---------- INFORMATION SUPPLIED ----------
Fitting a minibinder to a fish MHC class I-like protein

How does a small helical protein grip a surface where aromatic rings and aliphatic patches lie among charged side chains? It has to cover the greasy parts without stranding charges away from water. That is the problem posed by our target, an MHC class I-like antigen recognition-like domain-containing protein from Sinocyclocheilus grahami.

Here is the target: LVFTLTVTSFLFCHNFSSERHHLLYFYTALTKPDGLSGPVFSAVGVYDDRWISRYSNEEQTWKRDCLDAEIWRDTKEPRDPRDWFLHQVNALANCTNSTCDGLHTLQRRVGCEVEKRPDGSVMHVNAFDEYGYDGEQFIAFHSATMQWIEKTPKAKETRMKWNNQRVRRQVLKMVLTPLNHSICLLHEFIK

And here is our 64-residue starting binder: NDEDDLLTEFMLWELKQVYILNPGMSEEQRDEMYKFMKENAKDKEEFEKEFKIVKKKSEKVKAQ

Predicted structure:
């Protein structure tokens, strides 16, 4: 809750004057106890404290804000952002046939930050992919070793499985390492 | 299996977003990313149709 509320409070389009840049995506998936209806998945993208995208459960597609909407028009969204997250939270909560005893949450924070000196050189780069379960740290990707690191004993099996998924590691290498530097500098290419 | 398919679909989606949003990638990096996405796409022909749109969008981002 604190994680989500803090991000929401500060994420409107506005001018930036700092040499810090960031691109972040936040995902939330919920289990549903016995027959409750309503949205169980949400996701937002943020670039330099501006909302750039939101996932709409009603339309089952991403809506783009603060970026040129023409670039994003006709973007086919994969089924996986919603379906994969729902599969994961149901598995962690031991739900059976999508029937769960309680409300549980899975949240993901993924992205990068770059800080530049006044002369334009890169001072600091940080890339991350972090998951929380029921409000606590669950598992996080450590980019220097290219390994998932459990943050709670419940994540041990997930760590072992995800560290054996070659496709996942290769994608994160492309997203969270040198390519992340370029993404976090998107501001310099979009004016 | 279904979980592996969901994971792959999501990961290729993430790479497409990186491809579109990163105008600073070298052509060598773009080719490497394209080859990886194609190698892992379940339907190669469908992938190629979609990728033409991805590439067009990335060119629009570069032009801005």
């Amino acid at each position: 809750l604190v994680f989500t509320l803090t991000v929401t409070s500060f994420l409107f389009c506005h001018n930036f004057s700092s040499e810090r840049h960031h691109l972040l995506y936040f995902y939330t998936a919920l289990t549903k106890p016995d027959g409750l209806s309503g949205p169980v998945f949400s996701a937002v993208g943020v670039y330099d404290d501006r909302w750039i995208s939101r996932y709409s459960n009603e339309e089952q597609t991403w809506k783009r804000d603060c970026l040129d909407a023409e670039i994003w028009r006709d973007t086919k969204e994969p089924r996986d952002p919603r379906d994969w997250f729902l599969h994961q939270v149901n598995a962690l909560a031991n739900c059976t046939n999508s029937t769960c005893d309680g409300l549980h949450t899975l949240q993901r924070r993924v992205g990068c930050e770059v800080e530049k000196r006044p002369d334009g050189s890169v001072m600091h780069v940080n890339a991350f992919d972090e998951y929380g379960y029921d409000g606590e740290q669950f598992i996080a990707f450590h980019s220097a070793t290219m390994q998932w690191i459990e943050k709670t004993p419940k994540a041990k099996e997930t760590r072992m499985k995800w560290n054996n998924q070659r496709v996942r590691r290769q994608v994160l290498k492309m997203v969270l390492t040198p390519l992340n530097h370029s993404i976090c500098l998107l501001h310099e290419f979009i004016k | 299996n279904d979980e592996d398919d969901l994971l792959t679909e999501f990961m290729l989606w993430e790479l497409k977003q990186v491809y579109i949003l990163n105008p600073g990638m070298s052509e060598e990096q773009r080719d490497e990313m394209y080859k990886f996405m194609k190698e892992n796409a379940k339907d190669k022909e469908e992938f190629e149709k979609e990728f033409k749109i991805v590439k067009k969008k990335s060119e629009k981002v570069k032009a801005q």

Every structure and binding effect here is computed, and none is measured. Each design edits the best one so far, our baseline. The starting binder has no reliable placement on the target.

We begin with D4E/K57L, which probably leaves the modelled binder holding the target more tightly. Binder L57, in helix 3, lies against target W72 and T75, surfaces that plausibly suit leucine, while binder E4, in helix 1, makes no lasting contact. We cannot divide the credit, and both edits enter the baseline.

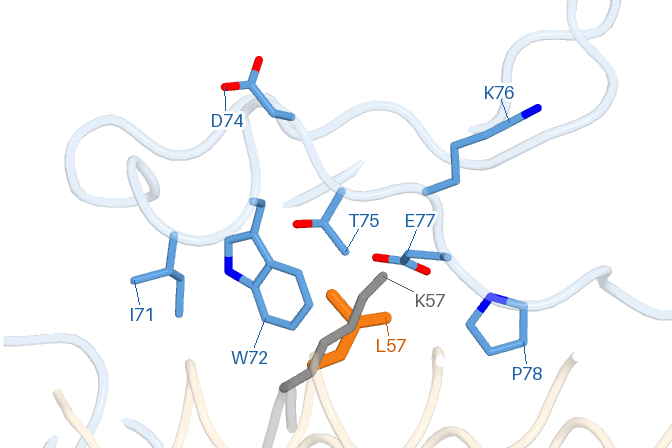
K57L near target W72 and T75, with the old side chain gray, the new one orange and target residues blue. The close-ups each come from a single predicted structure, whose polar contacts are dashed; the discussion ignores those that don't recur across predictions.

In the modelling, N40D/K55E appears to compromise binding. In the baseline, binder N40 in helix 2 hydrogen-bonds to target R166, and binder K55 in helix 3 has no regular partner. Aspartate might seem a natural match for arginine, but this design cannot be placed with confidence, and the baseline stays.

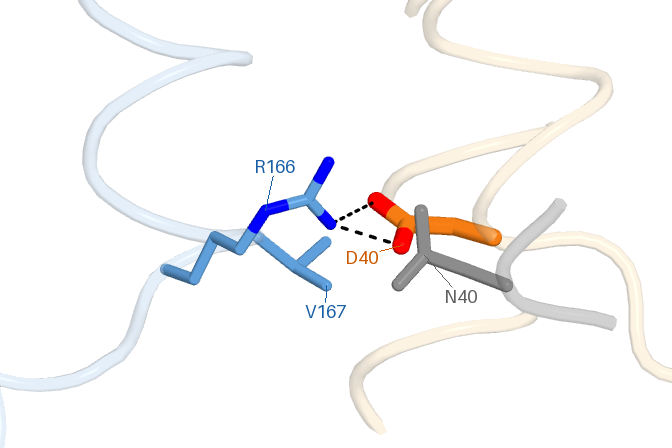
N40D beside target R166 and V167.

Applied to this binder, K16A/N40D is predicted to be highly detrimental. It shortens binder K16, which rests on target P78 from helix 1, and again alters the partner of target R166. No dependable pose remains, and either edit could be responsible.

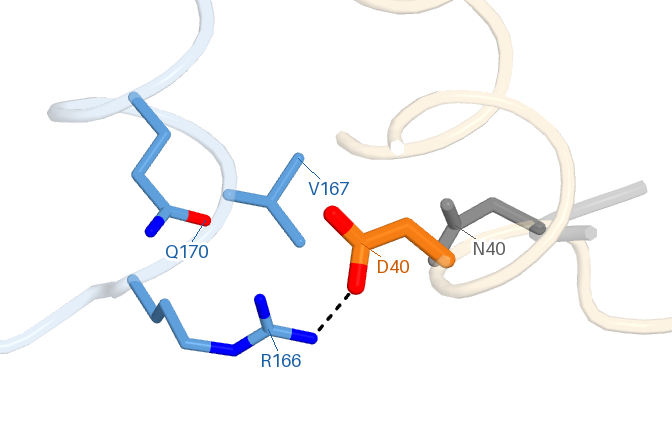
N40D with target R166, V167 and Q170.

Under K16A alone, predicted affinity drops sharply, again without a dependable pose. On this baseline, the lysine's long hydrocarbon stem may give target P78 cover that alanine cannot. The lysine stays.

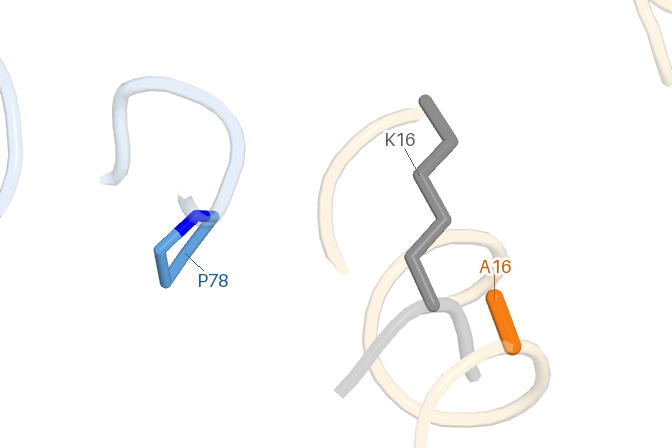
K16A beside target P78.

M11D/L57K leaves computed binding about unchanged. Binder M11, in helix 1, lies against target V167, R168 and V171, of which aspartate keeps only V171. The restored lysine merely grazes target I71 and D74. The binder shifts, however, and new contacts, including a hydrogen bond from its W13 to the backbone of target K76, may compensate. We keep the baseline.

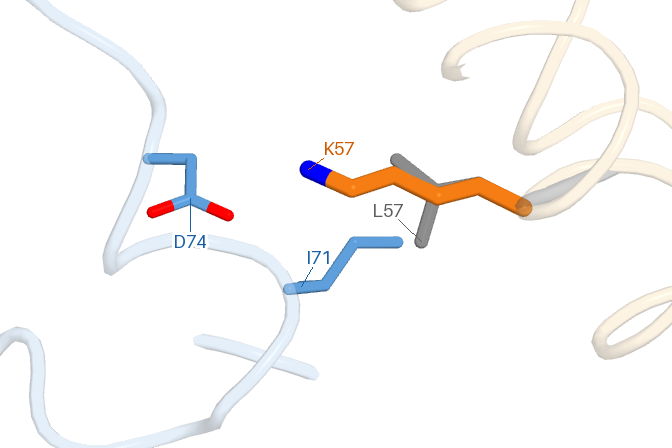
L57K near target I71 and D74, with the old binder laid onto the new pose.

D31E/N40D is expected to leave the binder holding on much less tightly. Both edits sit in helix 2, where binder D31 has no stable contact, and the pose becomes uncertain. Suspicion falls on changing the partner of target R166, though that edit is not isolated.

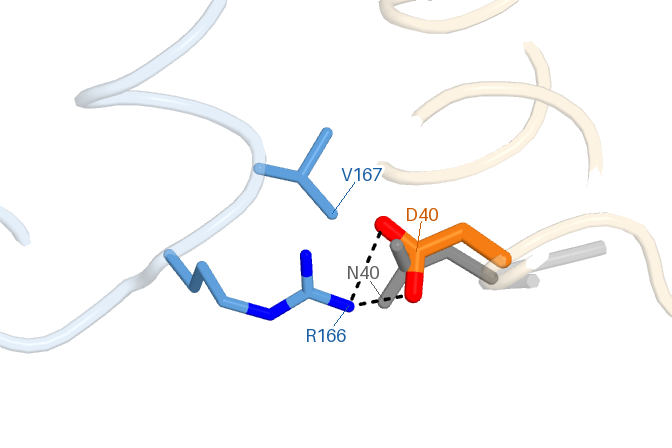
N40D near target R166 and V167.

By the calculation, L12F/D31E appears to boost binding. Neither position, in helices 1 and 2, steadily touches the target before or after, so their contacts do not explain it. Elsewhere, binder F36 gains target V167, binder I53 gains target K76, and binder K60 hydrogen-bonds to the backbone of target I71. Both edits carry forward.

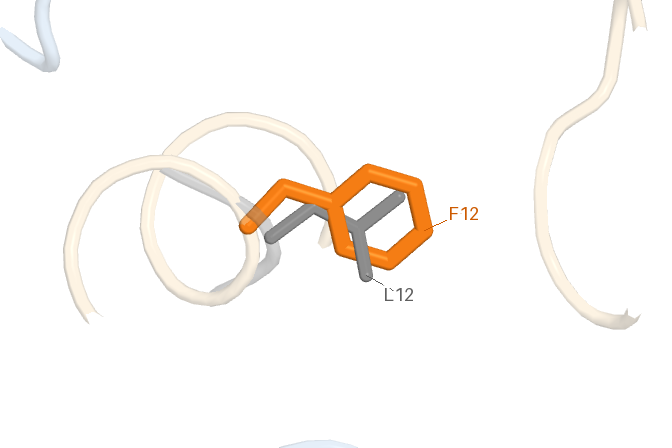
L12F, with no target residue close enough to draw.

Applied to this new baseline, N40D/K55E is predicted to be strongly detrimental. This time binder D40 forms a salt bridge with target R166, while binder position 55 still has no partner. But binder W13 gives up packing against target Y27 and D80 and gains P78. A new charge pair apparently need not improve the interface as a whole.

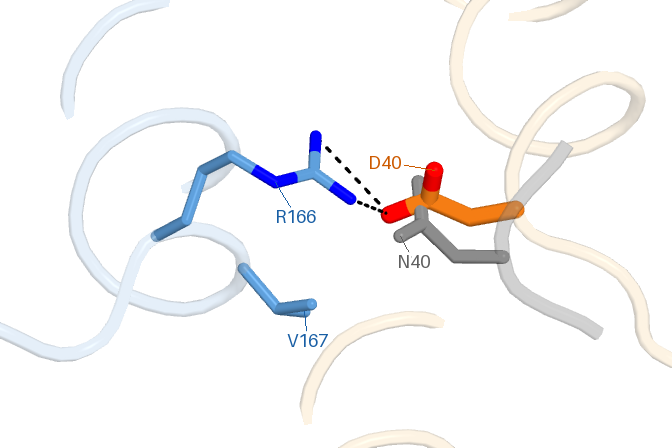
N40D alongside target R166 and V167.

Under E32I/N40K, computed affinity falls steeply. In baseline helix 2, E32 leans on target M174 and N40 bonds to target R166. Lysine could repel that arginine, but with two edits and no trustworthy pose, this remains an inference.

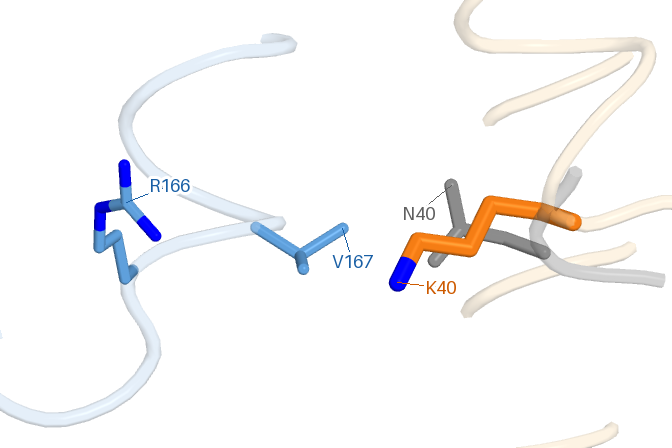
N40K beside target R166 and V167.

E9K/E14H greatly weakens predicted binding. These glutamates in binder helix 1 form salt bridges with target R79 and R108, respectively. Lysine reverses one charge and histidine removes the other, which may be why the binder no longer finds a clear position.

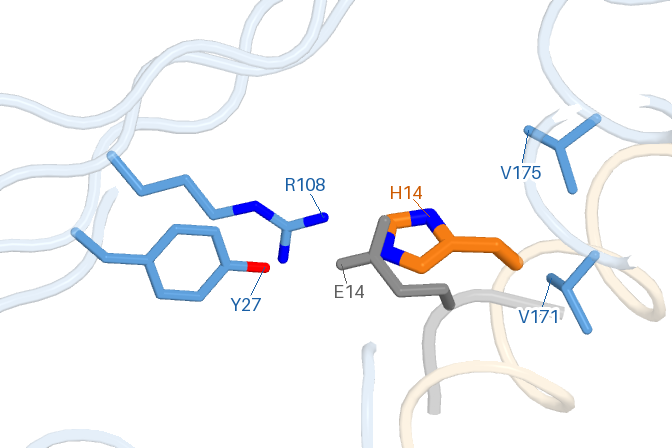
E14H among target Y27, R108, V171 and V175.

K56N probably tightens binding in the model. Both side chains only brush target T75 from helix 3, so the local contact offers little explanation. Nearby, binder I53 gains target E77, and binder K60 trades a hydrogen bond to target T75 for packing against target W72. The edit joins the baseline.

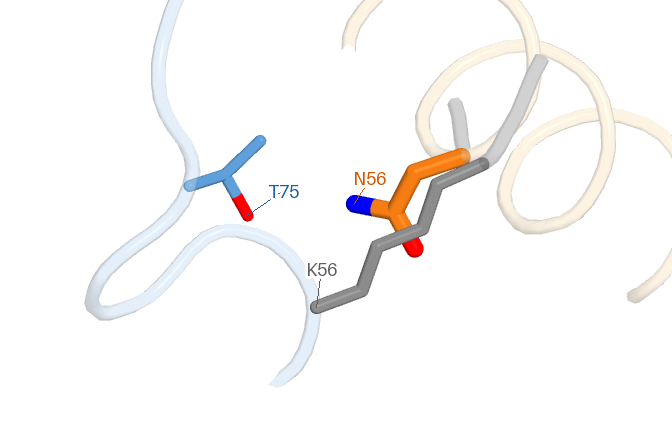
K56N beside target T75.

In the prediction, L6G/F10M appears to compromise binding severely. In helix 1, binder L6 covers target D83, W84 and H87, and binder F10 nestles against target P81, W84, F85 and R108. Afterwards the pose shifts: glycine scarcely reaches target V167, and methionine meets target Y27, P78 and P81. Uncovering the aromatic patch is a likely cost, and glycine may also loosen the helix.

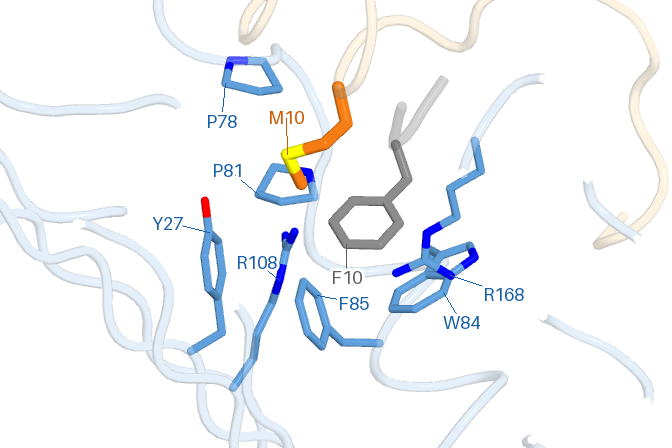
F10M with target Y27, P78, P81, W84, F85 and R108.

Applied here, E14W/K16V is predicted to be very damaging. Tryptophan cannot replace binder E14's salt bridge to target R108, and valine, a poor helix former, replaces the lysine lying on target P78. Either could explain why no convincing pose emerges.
----------
WHAT IS REQUIRED –
Would you output the lines above from the line holding "Applied to this new" up to and including the line holding "F10M with target", exactly and only those, with no pictures?

WRITTEN REPLY –
Applied to this new baseline, N40D/K55E is predicted to be strongly detrimental. This time binder D40 forms a salt bridge with target R166, while binder position 55 still has no partner. But binder W13 gives up packing against target Y27 and D80 and gains P78. A new charge pair apparently need not improve the interface as a whole.

N40D alongside target R166 and V167.

Under E32I/N40K, computed affinity falls steeply. In baseline helix 2, E32 leans on target M174 and N40 bonds to target R166. Lysine could repel that arginine, but with two edits and no trustworthy pose, this remains an inference.

N40K beside target R166 and V167.

E9K/E14H greatly weakens predicted binding. These glutamates in binder helix 1 form salt bridges with target R79 and R108, respectively. Lysine reverses one charge and histidine removes the other, which may be why the binder no longer finds a clear position.

E14H among target Y27, R108, V171 and V175.

K56N probably tightens binding in the model. Both side chains only brush target T75 from helix 3, so the local contact offers little explanation. Nearby, binder I53 gains target E77, and binder K60 trades a hydrogen bond to target T75 for packing against target W72. The edit joins the baseline.

K56N beside target T75.

In the prediction, L6G/F10M appears to compromise binding severely. In helix 1, binder L6 covers target D83, W84 and H87, and binder F10 nestles against target P81, W84, F85 and R108. Afterwards the pose shifts: glycine scarcely reaches target V167, and methionine meets target Y27, P78 and P81. Uncovering the aromatic patch is a likely cost, and glycine may also loosen the helix.

F10M with target Y27, P78, P81, W84, F85 and R108.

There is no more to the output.